◆ **RECORDS FOR PROCESSING**
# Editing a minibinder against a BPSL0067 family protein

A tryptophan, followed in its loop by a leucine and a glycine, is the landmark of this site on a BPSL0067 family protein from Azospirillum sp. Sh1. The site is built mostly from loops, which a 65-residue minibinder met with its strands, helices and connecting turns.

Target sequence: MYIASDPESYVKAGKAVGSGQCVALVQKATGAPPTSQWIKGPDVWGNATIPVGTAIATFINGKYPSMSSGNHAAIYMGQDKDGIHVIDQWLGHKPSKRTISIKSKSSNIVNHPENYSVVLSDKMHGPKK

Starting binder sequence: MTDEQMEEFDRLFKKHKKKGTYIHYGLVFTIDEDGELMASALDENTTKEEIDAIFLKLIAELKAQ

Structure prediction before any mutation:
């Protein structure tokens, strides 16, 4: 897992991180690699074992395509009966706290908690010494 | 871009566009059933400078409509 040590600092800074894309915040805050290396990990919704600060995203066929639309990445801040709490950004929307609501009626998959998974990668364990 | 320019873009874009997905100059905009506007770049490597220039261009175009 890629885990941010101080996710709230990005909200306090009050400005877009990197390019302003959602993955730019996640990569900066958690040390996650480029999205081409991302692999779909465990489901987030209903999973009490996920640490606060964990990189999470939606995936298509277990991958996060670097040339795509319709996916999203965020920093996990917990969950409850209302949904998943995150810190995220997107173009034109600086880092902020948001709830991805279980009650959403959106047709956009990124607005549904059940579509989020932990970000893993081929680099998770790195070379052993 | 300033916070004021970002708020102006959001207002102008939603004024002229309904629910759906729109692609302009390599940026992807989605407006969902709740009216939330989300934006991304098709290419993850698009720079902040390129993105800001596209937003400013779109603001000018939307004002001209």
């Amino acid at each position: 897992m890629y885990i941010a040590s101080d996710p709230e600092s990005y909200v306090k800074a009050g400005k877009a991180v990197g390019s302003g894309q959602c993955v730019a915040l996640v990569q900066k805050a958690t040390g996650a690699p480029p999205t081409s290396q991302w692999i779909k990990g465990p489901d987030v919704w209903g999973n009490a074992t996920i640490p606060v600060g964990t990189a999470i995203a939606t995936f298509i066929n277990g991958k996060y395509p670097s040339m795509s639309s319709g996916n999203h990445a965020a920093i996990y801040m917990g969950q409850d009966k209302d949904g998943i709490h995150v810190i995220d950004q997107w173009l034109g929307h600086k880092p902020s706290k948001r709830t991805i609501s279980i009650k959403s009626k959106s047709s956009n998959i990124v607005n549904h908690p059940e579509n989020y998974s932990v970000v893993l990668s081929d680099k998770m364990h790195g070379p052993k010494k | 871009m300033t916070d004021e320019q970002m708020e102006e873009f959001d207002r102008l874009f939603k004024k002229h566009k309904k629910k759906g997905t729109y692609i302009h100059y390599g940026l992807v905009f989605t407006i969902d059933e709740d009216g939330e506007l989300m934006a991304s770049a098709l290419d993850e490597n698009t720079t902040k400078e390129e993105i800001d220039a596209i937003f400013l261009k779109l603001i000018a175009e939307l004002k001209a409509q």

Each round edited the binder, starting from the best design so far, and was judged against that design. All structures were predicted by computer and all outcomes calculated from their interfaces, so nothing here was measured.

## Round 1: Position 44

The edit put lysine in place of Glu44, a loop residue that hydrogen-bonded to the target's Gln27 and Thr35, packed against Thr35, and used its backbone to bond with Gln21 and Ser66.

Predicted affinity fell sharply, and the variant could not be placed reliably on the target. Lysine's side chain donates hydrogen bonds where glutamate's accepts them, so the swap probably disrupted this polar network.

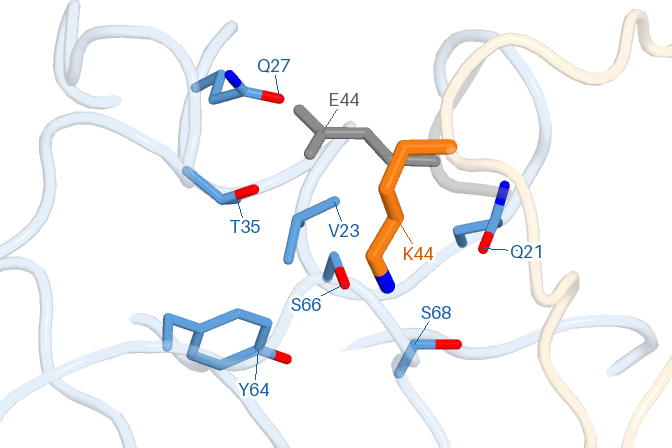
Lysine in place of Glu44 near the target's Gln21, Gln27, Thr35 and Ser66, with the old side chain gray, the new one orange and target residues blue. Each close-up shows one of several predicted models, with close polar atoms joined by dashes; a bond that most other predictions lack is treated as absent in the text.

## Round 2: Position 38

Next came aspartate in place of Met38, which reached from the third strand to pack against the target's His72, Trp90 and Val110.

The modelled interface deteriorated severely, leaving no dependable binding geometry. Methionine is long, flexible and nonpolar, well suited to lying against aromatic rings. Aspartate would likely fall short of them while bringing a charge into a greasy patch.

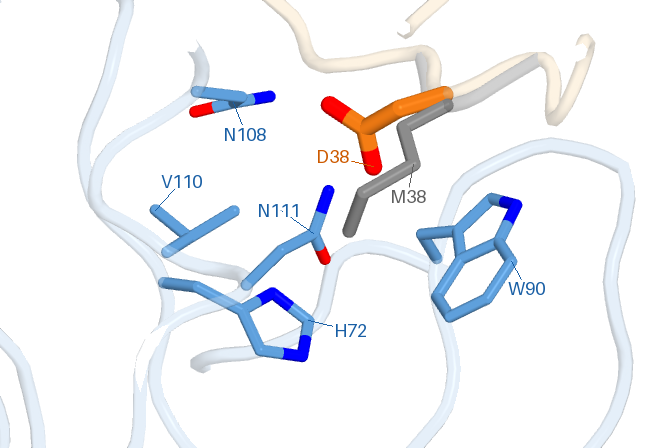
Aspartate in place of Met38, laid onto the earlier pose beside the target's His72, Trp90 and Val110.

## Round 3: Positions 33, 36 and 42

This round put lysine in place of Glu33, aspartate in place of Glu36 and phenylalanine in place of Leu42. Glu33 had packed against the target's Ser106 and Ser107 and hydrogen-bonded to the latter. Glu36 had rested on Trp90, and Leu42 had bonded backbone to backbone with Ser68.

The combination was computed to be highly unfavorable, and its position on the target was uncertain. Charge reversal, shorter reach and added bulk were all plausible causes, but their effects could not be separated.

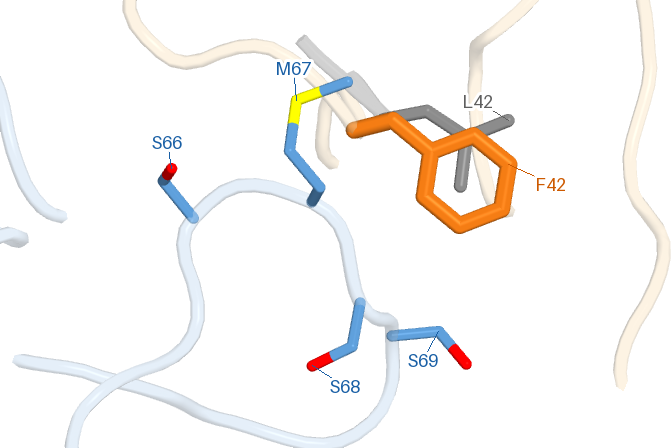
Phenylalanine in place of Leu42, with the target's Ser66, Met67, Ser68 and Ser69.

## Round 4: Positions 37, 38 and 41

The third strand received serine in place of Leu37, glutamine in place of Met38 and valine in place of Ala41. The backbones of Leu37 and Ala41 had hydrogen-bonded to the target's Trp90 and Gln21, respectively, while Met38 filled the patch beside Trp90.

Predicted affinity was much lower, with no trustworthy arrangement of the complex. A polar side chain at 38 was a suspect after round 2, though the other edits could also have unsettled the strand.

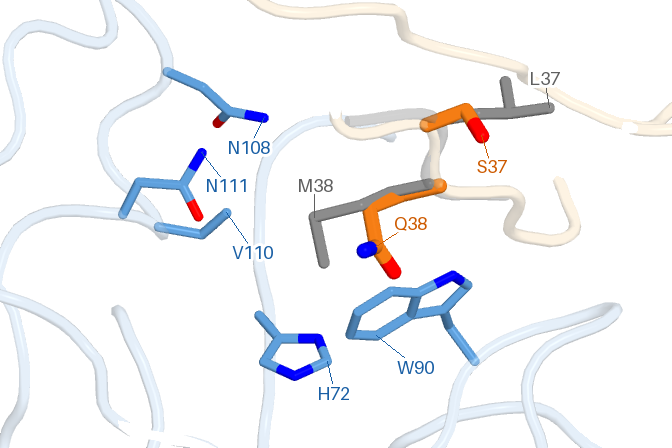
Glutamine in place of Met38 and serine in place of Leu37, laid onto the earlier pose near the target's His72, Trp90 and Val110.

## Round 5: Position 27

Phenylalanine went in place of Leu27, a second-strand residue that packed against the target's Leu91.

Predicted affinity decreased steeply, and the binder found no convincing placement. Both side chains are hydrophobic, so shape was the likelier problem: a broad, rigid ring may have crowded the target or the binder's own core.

◆ **THE PROBLEM**
The full listing above, duplicated exactly and without its pictures, is the answer.

◆ **RESPONSE TO THE EXERCISE**
# Editing a minibinder against a BPSL0067 family protein

A tryptophan, followed in its loop by a leucine and a glycine, is the landmark of this site on a BPSL0067 family protein from Azospirillum sp. Sh1. The site is built mostly from loops, which a 65-residue minibinder met with its strands, helices and connecting turns.

Target sequence: MYIASDPESYVKAGKAVGSGQCVALVQKATGAPPTSQWIKGPDVWGNATIPVGTAIATFINGKYPSMSSGNHAAIYMGQDKDGIHVIDQWLGHKPSKRTISIKSKSSNIVNHPENYSVVLSDKMHGPKK

Starting binder sequence: MTDEQMEEFDRLFKKHKKKGTYIHYGLVFTIDEDGELMASALDENTTKEEIDAIFLKLIAELKAQ

Structure prediction before any mutation:
């Protein structure tokens, strides 16, 4: 897992991180690699074992395509009966706290908690010494 | 871009566009059933400078409509 040590600092800074894309915040805050290396990990919704600060995203066929639309990445801040709490950004929307609501009626998959998974990668364990 | 320019873009874009997905100059905009506007770049490597220039261009175009 890629885990941010101080996710709230990005909200306090009050400005877009990197390019302003959602993955730019996640990569900066958690040390996650480029999205081409991302692999779909465990489901987030209903999973009490996920640490606060964990990189999470939606995936298509277990991958996060670097040339795509319709996916999203965020920093996990917990969950409850209302949904998943995150810190995220997107173009034109600086880092902020948001709830991805279980009650959403959106047709956009990124607005549904059940579509989020932990970000893993081929680099998770790195070379052993 | 300033916070004021970002708020102006959001207002102008939603004024002229309904629910759906729109692609302009390599940026992807989605407006969902709740009216939330989300934006991304098709290419993850698009720079902040390129993105800001596209937003400013779109603001000018939307004002001209």
């Amino acid at each position: 897992m890629y885990i941010a040590s101080d996710p709230e600092s990005y909200v306090k800074a009050g400005k877009a991180v990197g390019s302003g894309q959602c993955v730019a915040l996640v990569q900066k805050a958690t040390g996650a690699p480029p999205t081409s290396q991302w692999i779909k990990g465990p489901d987030v919704w209903g999973n009490a074992t996920i640490p606060v600060g964990t990189a999470i995203a939606t995936f298509i066929n277990g991958k996060y395509p670097s040339m795509s639309s319709g996916n999203h990445a965020a920093i996990y801040m917990g969950q409850d009966k209302d949904g998943i709490h995150v810190i995220d950004q997107w173009l034109g929307h600086k880092p902020s706290k948001r709830t991805i609501s279980i009650k959403s009626k959106s047709s956009n998959i990124v607005n549904h908690p059940e579509n989020y998974s932990v970000v893993l990668s081929d680099k998770m364990h790195g070379p052993k010494k | 871009m300033t916070d004021e320019q970002m708020e102006e873009f959001d207002r102008l874009f939603k004024k002229h566009k309904k629910k759906g997905t729109y692609i302009h100059y390599g940026l992807v905009f989605t407006i969902d059933e709740d009216g939330e506007l989300m934006a991304s770049a098709l290419d993850e490597n698009t720079t902040k400078e390129e993105i800001d220039a596209i937003f400013l261009k779109l603001i000018a175009e939307l004002k001209a409509q």

Each round edited the binder, starting from the best design so far, and was judged against that design. All structures were predicted by computer and all outcomes calculated from their interfaces, so nothing here was measured.

## Round 1: Position 44

The edit put lysine in place of Glu44, a loop residue that hydrogen-bonded to the target's Gln27 and Thr35, packed against Thr35, and used its backbone to bond with Gln21 and Ser66.

Predicted affinity fell sharply, and the variant could not be placed reliably on the target. Lysine's side chain donates hydrogen bonds where glutamate's accepts them, so the swap probably disrupted this polar network.

Lysine in place of Glu44 near the target's Gln21, Gln27, Thr35 and Ser66, with the old side chain gray, the new one orange and target residues blue. Each close-up shows one of several predicted models, with close polar atoms joined by dashes; a bond that most other predictions lack is treated as absent in the text.

## Round 2: Position 38

Next came aspartate in place of Met38, which reached from the third strand to pack against the target's His72, Trp90 and Val110.

The modelled interface deteriorated severely, leaving no dependable binding geometry. Methionine is long, flexible and nonpolar, well suited to lying against aromatic rings. Aspartate would likely fall short of them while bringing a charge into a greasy patch.

Aspartate in place of Met38, laid onto the earlier pose beside the target's His72, Trp90 and Val110.

## Round 3: Positions 33, 36 and 42

This round put lysine in place of Glu33, aspartate in place of Glu36 and phenylalanine in place of Leu42. Glu33 had packed against the target's Ser106 and Ser107 and hydrogen-bonded to the latter. Glu36 had rested on Trp90, and Leu42 had bonded backbone to backbone with Ser68.

The combination was computed to be highly unfavorable, and its position on the target was uncertain. Charge reversal, shorter reach and added bulk were all plausible causes, but their effects could not be separated.

Phenylalanine in place of Leu42, with the target's Ser66, Met67, Ser68 and Ser69.

## Round 4: Positions 37, 38 and 41

The third strand received serine in place of Leu37, glutamine in place of Met38 and valine in place of Ala41. The backbones of Leu37 and Ala41 had hydrogen-bonded to the target's Trp90 and Gln21, respectively, while Met38 filled the patch beside Trp90.

Predicted affinity was much lower, with no trustworthy arrangement of the complex. A polar side chain at 38 was a suspect after round 2, though the other edits could also have unsettled the strand.

Glutamine in place of Met38 and serine in place of Leu37, laid onto the earlier pose near the target's His72, Trp90 and Val110.

## Round 5: Position 27

Phenylalanine went in place of Leu27, a second-strand residue that packed against the target's Leu91.

Predicted affinity decreased steeply, and the binder found no convincing placement. Both side chains are hydrophobic, so shape was the likelier problem: a broad, rigid ring may have crowded the target or the binder's own core.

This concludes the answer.